Nous avons ceci du théologien Vladimir Lossky:
La faculté d'entendre le silence de Jésus, attribuée par saint Ignace à ceux qui possèdent en vérité Sa parole, fait écho à l'appel réitéré du Christ à Ses auditeurs: “Celui qui a des oreilles pour entendre, qu'il entende."Les paroles de la Révélation ont alors une marge de silence qui ne peut être captée par les oreilles de ceux qui sont à l'extérieur. St. Basile va dans le même sens lorsqu'il dit, dans son passage sur les traditions: “Il y a aussi une forme de silence, à savoir l'obscurité utilisée par l'Écriture, afin de rendre difficile la compréhension des enseignements, au profit des lecteurs."Ce silence des Écritures ne saurait en être détaché: il est transmis par l'Église avec les paroles de la Révélation, comme condition même de leur réception.
Ce silence, le respect des mots et de la vérité qu'ils révèlent, est presque perdu à notre époque. Les croyants orthodoxes (pour se concentrer sur nous-mêmes) multiplient souvent nos "paroles sans connaissance" dans le cadre de la même volonté culturelle de façonner et de contrôler. 

Notre tâche appropriée n'est pas de façonner et de contrôler, mais de révéler. Cela exige que nous devions d'abord et avant tout nous taire jusqu'à ce que la parole qui nous est donnée dans ce silence soit vraiment entendue, perçue et incarnée en nous. En vérité, si vous ne vivez pas ce que vous dites, alors vous ne savez pas ce que vous dites.

Il y a une pratique dans la tradition dans laquelle quelqu'un va chez un saint staretz et “demande une parole."Cette rencontre est, le plus souvent, assez laconique. Ce n'est pas une demande d'explication, encore moins une simple spéculation. Il peut, en effet, n'y avoir du tout aucune parole:
Abba Théophile, l'archevêque, vint à Scetis un jour. Les frères qui étaient assemblés dirent à Abba Pambo" Dis quelque chose à l'archevêque, afin qu'il soit édifié."Le vieil homme leur dit:" S'il n'est pas édifié par mon silence, il ne sera pas édifié par mon discours.

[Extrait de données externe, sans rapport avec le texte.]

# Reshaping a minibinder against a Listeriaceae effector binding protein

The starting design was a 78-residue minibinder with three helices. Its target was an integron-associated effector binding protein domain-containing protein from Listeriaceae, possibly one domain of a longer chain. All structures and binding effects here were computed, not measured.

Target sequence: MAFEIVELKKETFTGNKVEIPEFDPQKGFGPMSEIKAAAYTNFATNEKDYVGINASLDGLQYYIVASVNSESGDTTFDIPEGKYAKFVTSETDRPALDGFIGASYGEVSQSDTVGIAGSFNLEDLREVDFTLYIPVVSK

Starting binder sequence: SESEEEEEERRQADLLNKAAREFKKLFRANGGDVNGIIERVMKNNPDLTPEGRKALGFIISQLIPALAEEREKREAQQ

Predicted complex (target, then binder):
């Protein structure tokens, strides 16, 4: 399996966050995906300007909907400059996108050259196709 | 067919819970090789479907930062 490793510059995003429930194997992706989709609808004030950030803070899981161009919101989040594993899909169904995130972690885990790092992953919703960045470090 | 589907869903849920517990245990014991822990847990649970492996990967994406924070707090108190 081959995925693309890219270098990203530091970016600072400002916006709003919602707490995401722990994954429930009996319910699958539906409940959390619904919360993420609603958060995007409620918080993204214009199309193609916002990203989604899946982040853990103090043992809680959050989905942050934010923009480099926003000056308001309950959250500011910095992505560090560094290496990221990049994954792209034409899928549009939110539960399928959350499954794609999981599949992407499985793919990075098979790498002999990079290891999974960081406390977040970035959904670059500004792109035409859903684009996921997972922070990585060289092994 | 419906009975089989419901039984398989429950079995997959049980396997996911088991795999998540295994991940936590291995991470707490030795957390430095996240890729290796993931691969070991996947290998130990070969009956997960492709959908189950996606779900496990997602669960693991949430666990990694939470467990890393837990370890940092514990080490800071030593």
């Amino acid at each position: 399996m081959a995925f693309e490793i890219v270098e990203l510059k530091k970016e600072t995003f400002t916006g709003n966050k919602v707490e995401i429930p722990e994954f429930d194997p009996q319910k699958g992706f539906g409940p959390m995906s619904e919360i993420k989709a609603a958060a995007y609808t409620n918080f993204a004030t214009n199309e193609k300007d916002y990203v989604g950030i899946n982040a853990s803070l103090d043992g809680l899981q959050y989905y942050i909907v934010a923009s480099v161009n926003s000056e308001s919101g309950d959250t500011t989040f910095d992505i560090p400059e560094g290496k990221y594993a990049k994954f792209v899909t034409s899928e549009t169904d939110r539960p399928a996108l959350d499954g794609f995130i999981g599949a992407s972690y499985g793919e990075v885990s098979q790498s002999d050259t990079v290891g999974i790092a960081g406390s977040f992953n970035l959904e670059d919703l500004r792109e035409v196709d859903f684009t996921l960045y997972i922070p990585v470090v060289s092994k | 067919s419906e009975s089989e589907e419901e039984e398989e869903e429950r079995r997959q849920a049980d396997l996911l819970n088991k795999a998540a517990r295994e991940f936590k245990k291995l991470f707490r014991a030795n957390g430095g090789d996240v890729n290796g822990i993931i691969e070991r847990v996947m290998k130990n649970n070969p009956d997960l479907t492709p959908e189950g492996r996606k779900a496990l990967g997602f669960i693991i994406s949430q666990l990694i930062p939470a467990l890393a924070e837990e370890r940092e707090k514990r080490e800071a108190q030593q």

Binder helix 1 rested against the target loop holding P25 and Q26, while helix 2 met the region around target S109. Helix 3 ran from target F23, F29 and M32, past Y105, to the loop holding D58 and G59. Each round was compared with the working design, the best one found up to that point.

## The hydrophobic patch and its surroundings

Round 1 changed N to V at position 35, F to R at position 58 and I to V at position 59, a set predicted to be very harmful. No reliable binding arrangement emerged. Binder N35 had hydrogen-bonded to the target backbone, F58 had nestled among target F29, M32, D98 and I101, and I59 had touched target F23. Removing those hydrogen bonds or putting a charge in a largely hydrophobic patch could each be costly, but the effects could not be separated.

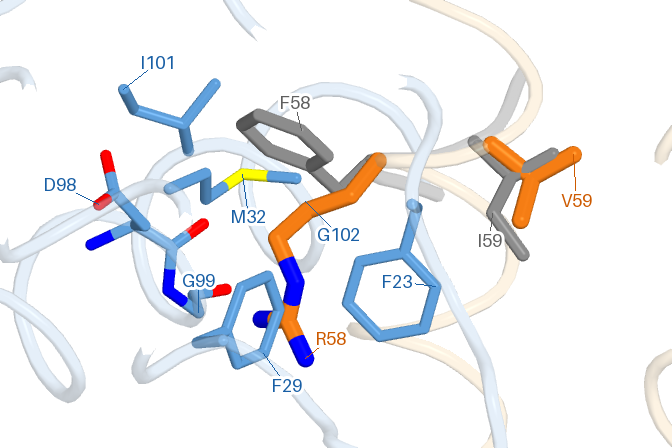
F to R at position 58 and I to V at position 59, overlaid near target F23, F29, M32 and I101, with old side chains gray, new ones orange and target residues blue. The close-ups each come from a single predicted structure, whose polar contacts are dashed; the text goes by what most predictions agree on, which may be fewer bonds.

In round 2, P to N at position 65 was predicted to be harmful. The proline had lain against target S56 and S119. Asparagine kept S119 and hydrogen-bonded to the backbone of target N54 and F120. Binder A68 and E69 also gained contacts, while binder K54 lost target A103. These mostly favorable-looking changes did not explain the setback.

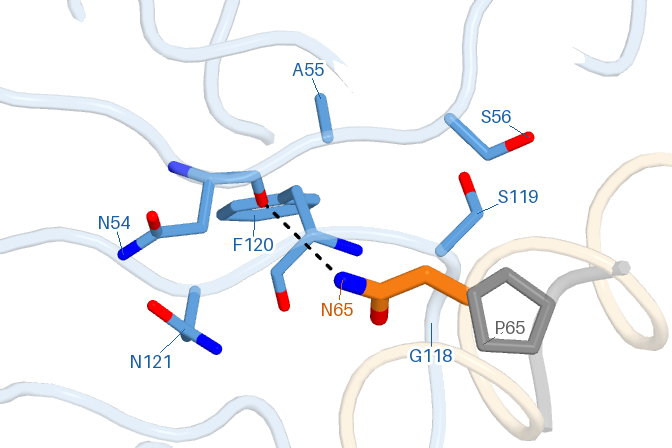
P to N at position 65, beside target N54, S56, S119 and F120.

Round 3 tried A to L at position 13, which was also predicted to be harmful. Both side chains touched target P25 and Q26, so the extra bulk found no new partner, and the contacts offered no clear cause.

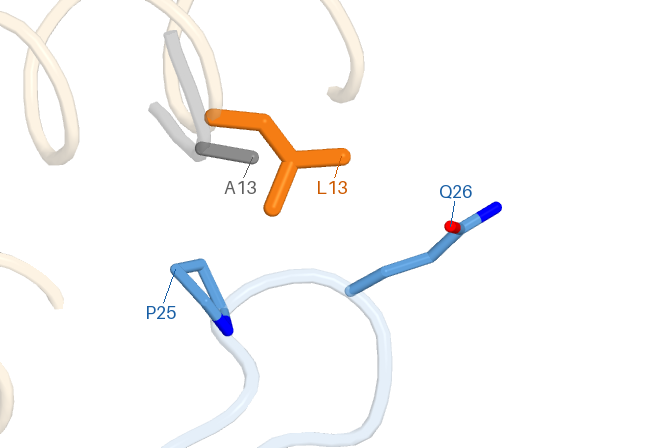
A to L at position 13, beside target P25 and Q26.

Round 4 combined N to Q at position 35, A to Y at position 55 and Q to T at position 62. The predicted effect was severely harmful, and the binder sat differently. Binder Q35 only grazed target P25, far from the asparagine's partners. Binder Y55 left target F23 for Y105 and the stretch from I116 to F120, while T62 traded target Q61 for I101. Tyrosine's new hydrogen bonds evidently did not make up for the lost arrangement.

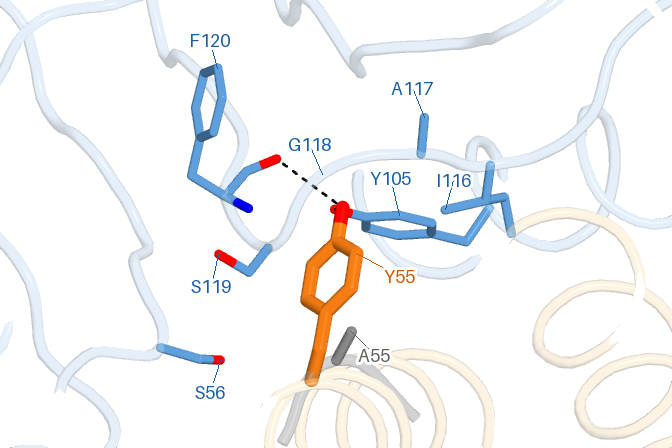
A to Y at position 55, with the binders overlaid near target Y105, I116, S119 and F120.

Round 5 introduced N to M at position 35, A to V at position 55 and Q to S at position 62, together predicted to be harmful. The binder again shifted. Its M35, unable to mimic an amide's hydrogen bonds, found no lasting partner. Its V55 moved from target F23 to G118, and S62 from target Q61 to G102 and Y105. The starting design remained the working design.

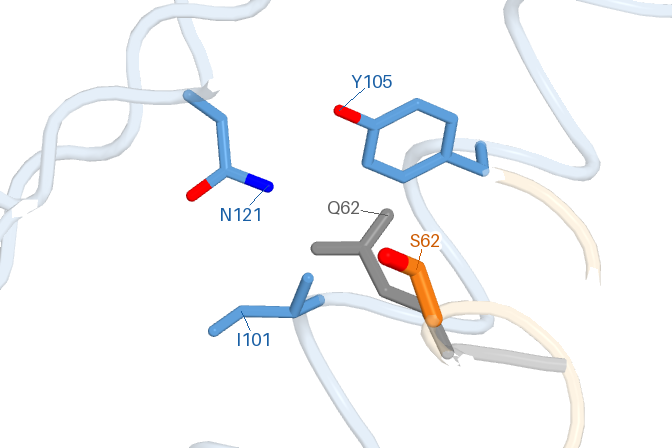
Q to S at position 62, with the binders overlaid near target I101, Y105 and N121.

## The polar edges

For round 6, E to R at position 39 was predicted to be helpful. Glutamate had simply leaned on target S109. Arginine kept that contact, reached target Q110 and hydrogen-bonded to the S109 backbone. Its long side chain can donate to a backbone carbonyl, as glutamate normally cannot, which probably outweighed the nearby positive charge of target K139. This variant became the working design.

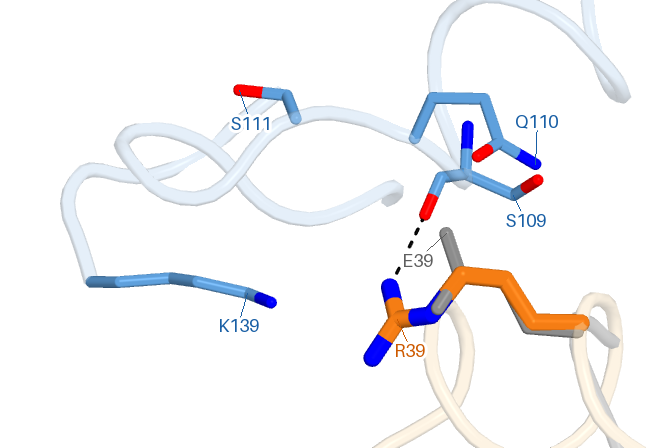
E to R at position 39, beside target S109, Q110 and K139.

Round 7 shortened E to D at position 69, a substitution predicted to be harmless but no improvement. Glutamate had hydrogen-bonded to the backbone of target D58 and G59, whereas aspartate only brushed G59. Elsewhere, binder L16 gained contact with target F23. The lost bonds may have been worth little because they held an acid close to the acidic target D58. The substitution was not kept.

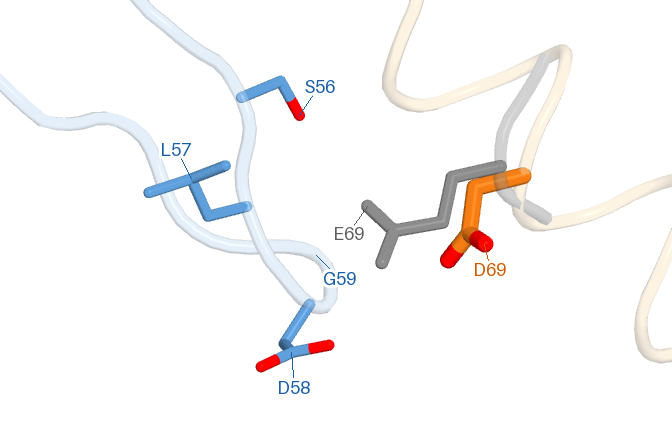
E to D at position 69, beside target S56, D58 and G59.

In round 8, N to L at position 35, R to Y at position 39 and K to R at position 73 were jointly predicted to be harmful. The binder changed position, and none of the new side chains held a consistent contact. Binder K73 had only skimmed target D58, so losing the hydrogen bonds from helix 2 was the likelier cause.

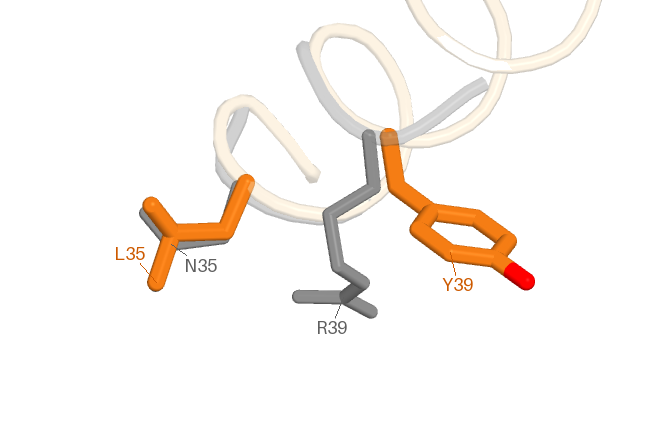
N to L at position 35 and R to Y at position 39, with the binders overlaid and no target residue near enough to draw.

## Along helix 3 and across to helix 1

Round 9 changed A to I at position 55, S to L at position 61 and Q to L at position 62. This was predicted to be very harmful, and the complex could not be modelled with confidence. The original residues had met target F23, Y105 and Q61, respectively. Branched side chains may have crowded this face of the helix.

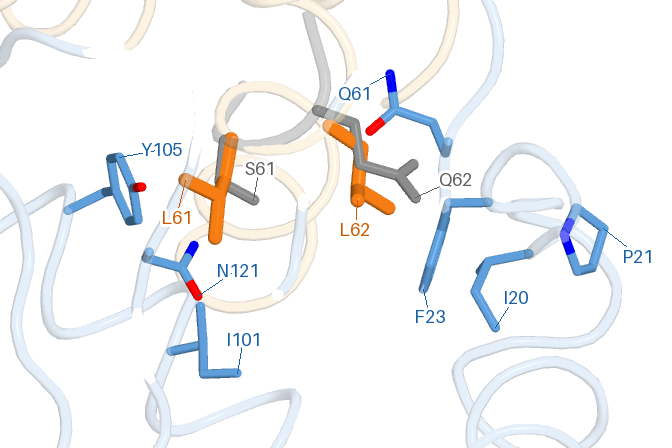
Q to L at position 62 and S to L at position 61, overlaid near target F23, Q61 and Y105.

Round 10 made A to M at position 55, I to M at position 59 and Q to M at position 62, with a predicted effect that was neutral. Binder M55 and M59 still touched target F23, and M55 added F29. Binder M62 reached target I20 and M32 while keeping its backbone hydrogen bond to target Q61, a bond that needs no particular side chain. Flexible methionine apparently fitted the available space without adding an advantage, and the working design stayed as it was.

J'ai trouvé ce verset dans les proverbes qui décrit bien une grande partie de notre conversation moderne:
Si un homme sage se dispute avec un imbécile, l'imbécile ne fait que rager et rire, et il n'y a pas de silence. (Prov. 29:9)
S'il n'y a pas de silence, il est certain que la parole du Christ ne sera pas entendue. "Celui qui possède en vérité la parole de Jésus peut entendre même son silence.”